START Supplied records

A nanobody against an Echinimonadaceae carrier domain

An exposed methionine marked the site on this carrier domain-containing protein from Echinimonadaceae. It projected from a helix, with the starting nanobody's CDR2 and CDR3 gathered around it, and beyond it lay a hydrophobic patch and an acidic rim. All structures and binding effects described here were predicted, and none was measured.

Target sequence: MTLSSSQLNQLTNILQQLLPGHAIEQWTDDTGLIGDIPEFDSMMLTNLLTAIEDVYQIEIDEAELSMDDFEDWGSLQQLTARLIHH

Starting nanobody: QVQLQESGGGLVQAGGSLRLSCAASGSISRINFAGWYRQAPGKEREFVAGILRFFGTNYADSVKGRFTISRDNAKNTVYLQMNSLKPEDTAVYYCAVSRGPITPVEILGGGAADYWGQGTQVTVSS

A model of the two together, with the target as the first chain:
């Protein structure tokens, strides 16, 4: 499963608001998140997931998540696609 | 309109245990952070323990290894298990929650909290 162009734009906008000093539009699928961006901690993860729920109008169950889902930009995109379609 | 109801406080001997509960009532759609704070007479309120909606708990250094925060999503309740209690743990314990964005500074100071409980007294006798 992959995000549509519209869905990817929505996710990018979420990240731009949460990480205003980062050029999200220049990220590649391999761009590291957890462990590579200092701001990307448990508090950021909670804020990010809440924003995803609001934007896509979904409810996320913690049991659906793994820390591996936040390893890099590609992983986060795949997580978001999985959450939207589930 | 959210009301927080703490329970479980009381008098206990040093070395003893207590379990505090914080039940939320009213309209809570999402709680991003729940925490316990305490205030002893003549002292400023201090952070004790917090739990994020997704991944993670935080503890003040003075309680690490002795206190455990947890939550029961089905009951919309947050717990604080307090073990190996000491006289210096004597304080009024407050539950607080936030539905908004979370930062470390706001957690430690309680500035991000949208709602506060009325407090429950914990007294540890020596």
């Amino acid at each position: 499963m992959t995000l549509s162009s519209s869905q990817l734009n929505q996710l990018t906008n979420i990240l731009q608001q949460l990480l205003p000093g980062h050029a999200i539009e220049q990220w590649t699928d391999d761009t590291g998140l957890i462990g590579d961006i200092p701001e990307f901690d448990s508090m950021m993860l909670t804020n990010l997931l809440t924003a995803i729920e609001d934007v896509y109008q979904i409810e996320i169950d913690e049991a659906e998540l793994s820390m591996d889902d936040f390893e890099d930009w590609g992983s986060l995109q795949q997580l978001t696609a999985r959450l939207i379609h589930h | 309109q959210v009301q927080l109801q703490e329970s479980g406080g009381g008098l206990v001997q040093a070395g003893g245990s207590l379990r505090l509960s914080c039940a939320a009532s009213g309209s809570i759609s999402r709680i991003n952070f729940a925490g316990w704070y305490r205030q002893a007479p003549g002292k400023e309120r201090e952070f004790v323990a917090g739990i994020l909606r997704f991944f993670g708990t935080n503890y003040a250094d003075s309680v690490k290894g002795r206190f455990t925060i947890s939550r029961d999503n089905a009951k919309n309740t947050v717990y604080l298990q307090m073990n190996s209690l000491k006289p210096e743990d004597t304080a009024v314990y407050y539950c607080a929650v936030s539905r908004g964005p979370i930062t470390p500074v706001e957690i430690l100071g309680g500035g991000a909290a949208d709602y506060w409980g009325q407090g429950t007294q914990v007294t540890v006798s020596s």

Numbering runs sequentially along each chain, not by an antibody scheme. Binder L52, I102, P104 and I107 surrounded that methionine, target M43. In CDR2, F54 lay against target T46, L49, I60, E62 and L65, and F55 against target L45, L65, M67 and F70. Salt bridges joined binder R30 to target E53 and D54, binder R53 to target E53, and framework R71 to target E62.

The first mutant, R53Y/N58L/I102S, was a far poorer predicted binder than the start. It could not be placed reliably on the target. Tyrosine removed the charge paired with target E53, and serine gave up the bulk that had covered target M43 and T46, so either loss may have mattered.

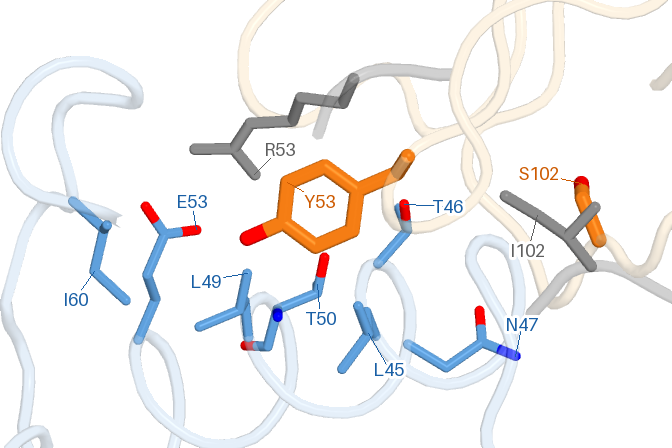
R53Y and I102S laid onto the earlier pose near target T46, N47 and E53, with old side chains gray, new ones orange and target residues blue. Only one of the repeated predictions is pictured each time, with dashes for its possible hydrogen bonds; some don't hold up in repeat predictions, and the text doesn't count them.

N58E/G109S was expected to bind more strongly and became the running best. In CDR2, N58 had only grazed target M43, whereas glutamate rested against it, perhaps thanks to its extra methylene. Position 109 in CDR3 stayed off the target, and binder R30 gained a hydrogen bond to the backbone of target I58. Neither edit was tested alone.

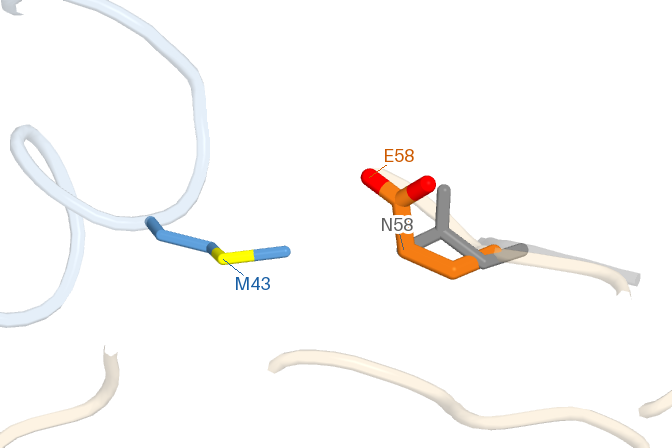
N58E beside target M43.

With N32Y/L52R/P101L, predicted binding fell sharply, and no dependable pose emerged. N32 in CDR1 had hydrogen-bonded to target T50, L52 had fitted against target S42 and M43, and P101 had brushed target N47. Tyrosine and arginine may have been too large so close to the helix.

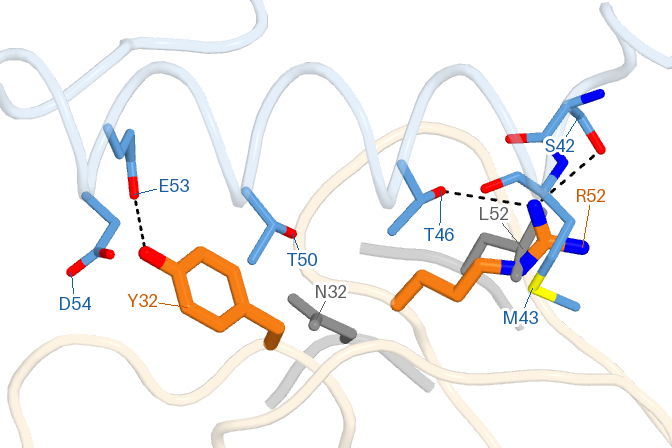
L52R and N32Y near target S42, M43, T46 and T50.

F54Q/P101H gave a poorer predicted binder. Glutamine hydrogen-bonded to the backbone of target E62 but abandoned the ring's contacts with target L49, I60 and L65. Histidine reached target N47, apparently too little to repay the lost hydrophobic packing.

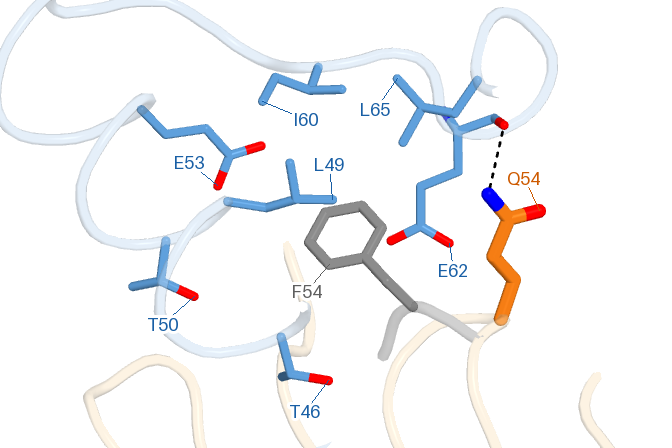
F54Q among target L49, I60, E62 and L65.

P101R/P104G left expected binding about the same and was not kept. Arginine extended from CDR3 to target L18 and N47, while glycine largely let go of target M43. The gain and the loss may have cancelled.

END Supplied records

- Directions for this task
Restate word for word the lines of the data above, starting at the line containing "An exposed methionine" and ending at the line containing "A model of the", both included, and nothing more.

- Answer for this exercise
An exposed methionine marked the site on this carrier domain-containing protein from Echinimonadaceae. It projected from a helix, with the starting nanobody's CDR2 and CDR3 gathered around it, and beyond it lay a hydrophobic patch and an acidic rim. All structures and binding effects described here were predicted, and none was measured.

Target sequence: MTLSSSQLNQLTNILQQLLPGHAIEQWTDDTGLIGDIPEFDSMMLTNLLTAIEDVYQIEIDEAELSMDDFEDWGSLQQLTARLIHH

Starting nanobody: QVQLQESGGGLVQAGGSLRLSCAASGSISRINFAGWYRQAPGKEREFVAGILRFFGTNYADSVKGRFTISRDNAKNTVYLQMNSLKPEDTAVYYCAVSRGPITPVEILGGGAADYWGQGTQVTVSS

A model of the two together, with the target as the first chain:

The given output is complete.